PROPOSITION 6.2 REVOIR LES INDICATEURS SOCIO-ÉCONOMIQUES D’ÉVALUATION DES POLITIQUES EN S’INTÉRESSANT PRIORITAIREMENT À LA SANTÉ ET AU BIEN-ÊTRE

  • Le financement de la protection sociale repose majoritairement sur l’activité économique
    mesurée par le PIB. Cela ne permet pas de déterminer le niveau de ressources nécessaires.

    Mesure opérationnelle :
    Repenser la hiérarchie des indicateurs pour privilégier ceux de « pleine santé », « d’espérance de bien-être », et de « bien-être ».

PROPOSITION 6.3 METTRE EN PLACE UN ORGANE ISSU DE LA SOCIÉTÉ CIVILE, INCLUANT LES USAGERS ET LES MUTUELLES, CHARGÉ DE BÂTIR ET D’ÉVALUER, POUR LES ANNÉES À VENIR, LES PROTECTIONS SOCIALES DURABLES

  • Durant la crise du Covid, une véritable démocratie en santé aurait pu contribuer positivement à la gestion de la crise et en préparer la sortie. Penser l’évolution des protections sociales implique de bâtir un cadre et des outils permettant d’associer l’ensemble des parties prenantes.
    Mesures opérationnelles :
    – Interroger la société civile grâce aux démarches participatives et à une large concertation ;
    – Coconstruire des actions de santé publique avec les citoyens au niveau national comme dans les territoires ;
    – Développer la participation des usagers aux projets de santé locaux.

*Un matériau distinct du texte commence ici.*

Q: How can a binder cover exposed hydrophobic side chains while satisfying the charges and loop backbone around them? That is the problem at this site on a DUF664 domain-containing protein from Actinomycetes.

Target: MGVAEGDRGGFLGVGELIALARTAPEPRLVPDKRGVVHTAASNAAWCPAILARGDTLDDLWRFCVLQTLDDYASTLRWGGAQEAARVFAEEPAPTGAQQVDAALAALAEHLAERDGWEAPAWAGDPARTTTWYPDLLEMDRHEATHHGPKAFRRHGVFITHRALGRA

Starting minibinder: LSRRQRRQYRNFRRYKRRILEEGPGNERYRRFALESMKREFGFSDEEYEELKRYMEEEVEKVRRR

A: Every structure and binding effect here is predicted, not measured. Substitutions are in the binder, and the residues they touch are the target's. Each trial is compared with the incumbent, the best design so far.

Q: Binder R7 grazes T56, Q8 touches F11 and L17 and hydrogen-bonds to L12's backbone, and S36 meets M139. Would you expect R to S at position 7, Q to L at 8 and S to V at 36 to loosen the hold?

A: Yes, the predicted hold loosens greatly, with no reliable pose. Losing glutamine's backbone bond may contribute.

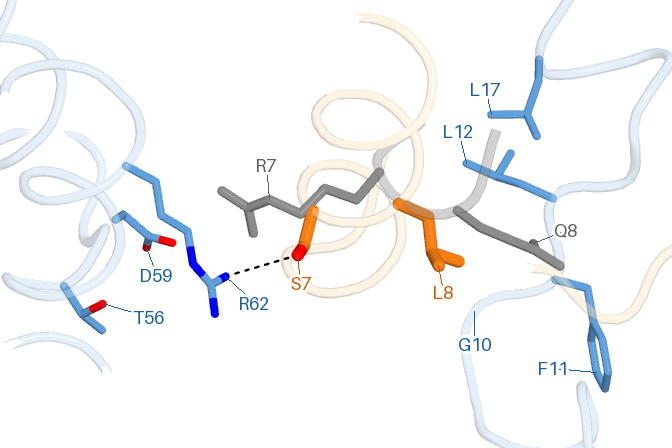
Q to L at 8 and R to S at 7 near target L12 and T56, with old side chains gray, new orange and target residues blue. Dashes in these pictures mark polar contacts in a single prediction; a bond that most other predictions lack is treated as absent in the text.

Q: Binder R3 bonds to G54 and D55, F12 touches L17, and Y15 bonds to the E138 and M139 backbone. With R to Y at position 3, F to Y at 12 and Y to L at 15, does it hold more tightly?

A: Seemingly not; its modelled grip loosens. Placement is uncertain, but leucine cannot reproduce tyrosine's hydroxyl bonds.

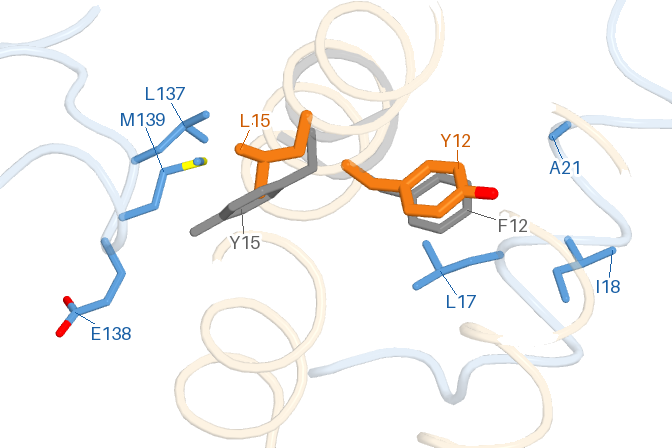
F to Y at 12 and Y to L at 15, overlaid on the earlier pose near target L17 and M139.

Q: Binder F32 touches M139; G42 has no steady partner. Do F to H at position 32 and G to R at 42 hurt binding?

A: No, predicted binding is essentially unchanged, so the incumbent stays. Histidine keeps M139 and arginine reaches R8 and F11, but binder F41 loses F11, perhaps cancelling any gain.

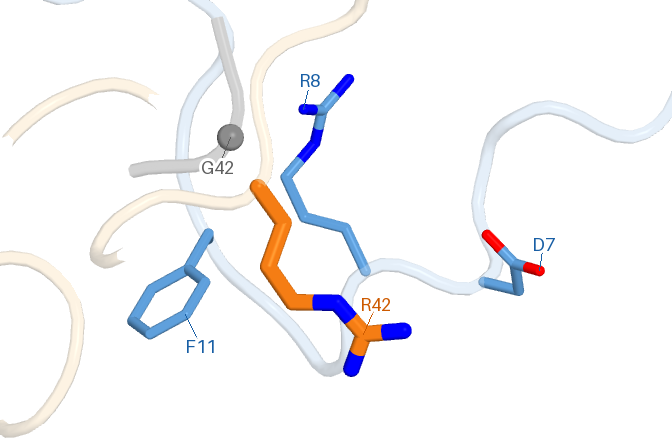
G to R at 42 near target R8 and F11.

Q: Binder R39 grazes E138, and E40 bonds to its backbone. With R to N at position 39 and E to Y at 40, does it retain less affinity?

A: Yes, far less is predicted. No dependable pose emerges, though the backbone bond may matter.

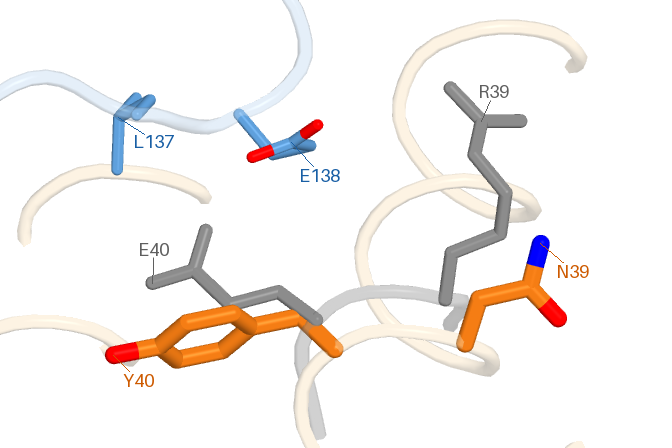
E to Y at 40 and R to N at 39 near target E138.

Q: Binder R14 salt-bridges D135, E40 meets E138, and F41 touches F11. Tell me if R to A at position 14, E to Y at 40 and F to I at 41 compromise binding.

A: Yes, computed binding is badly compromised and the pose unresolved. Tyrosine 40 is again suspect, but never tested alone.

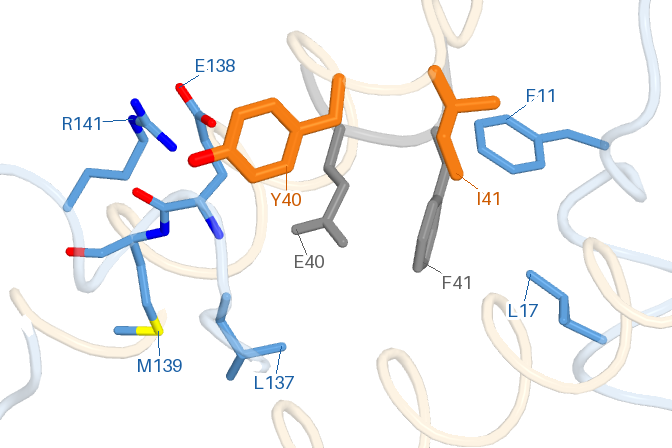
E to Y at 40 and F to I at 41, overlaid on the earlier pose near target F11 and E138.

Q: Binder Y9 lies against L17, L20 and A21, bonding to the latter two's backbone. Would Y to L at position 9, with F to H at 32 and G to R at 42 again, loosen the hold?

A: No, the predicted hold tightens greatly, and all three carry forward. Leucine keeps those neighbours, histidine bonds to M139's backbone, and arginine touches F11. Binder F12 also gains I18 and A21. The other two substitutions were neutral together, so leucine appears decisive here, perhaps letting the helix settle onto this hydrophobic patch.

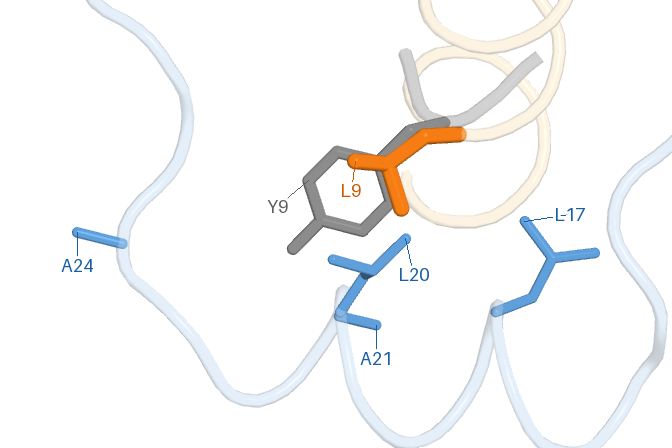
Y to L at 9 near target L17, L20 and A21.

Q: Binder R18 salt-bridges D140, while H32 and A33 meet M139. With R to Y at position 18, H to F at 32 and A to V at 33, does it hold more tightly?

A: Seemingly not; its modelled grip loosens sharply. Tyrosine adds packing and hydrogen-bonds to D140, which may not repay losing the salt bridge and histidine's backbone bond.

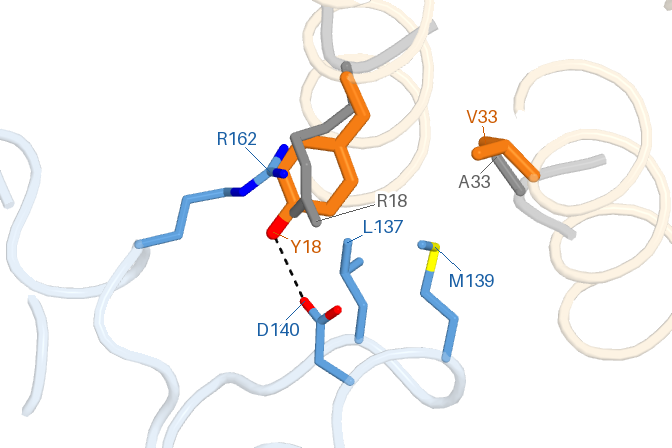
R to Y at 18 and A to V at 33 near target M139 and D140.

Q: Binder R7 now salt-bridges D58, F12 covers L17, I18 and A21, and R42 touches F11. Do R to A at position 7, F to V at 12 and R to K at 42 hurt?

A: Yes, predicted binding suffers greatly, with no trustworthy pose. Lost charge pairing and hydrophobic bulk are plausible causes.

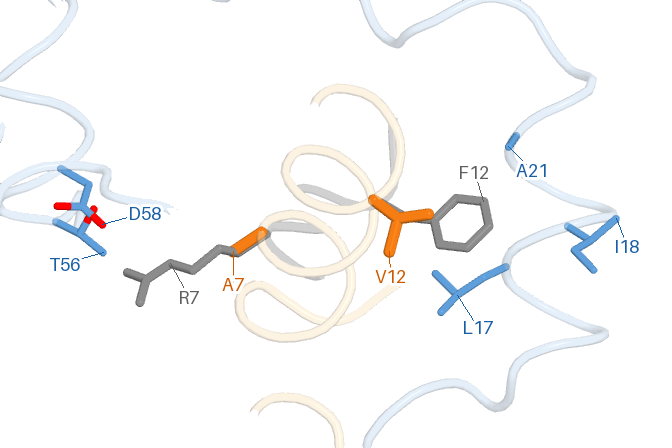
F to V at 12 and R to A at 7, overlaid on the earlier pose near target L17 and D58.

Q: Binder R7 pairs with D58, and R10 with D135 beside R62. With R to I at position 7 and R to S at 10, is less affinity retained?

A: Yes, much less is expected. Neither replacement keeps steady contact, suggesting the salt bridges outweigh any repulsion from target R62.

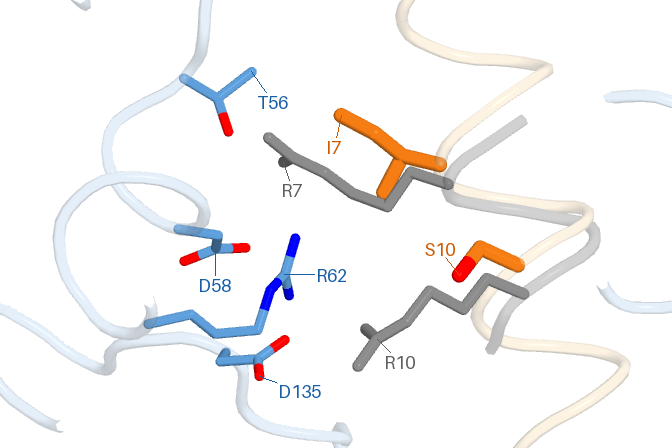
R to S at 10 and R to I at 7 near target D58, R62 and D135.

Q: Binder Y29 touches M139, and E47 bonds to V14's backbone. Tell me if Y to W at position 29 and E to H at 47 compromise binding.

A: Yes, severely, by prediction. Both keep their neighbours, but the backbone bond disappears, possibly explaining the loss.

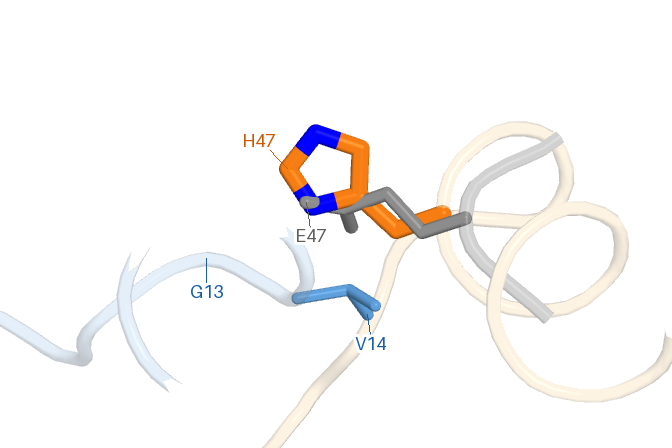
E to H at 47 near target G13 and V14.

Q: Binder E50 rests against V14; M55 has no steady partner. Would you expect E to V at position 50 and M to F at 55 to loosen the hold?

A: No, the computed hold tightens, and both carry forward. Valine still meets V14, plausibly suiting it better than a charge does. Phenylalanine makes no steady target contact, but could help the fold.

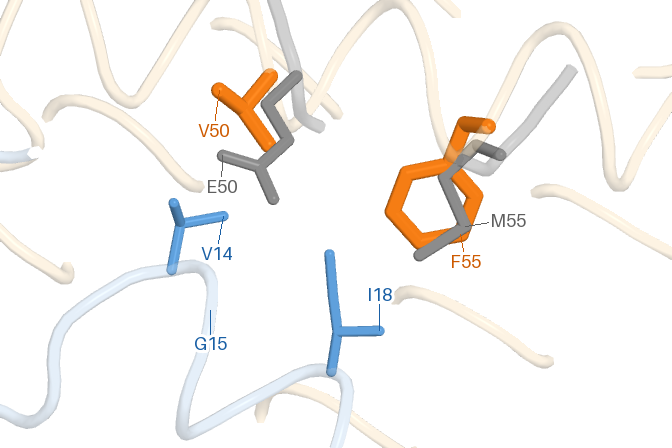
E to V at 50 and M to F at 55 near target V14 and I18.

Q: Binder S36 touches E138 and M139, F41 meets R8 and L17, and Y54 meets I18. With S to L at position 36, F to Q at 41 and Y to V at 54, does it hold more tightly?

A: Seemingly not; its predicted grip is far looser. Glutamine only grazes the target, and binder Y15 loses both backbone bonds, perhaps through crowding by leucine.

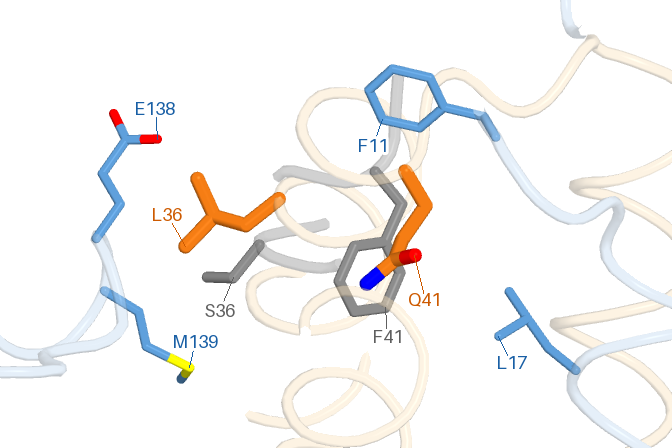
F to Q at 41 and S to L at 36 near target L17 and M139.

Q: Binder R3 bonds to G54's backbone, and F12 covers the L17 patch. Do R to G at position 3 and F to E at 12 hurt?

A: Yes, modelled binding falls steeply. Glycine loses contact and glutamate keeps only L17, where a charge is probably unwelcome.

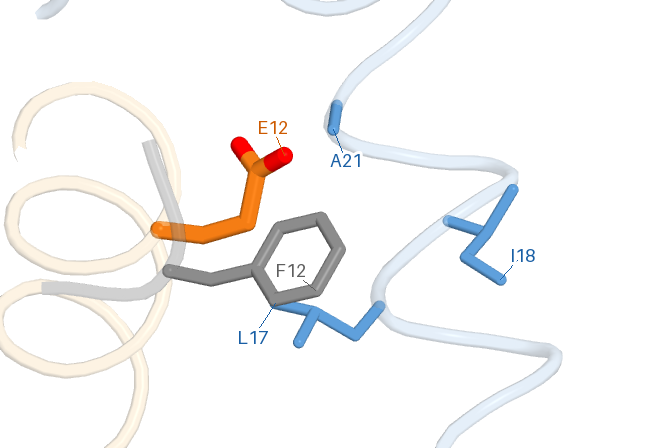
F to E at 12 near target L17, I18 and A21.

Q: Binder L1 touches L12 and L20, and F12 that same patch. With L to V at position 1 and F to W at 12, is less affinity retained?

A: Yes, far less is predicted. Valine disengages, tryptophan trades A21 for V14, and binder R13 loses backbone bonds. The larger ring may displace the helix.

L'Espace Fédéral d'Ethique

L’Espace a été créé à l’occasion des Etats généraux de la bioéthique en 2018 pour préparer la contribution de la Mutualité Française sur l’intelligence artificielle, les données de santé, la fin de vie et la santé environnementale.
Depuis 2019, les unions régionales de la Mutualité Française sont à l’initiative d’espaces régionaux éthiques en santé et organisent des événements et des formations de militants en la matière. Des avis ont été produits sur la fin de vie, sur la santé publique et sur la santé environnementale, prenant notamment position en faveur de l’ouverture de la procréation médicalement assistée aux couples de femmes et aux femmes seules avec intervention de la Sécurité sociale.

Par ailleurs, la Mutualité Française a proposé d’établir en 2019 six principes pour structurer une régulation de l’IA à même d’établir un rapport de confiance sans pour autant freiner l’innovation : la transparence de l’origine de l’algorithme, le principe de loyauté assurant que les données du patients ne sont pas utilisées à son insu, la garantie humaine, l’effectivité du consentement à la collecte des données de santé, la garantie par l’Etat de la sécurité des infrastructures et la garantie d’un égal accès social et territorial. Les travaux de l’Espace Fédéral d’Ethique se poursuivent pour notamment approfondir les réflexions sur l’éthique et la santé environnementale.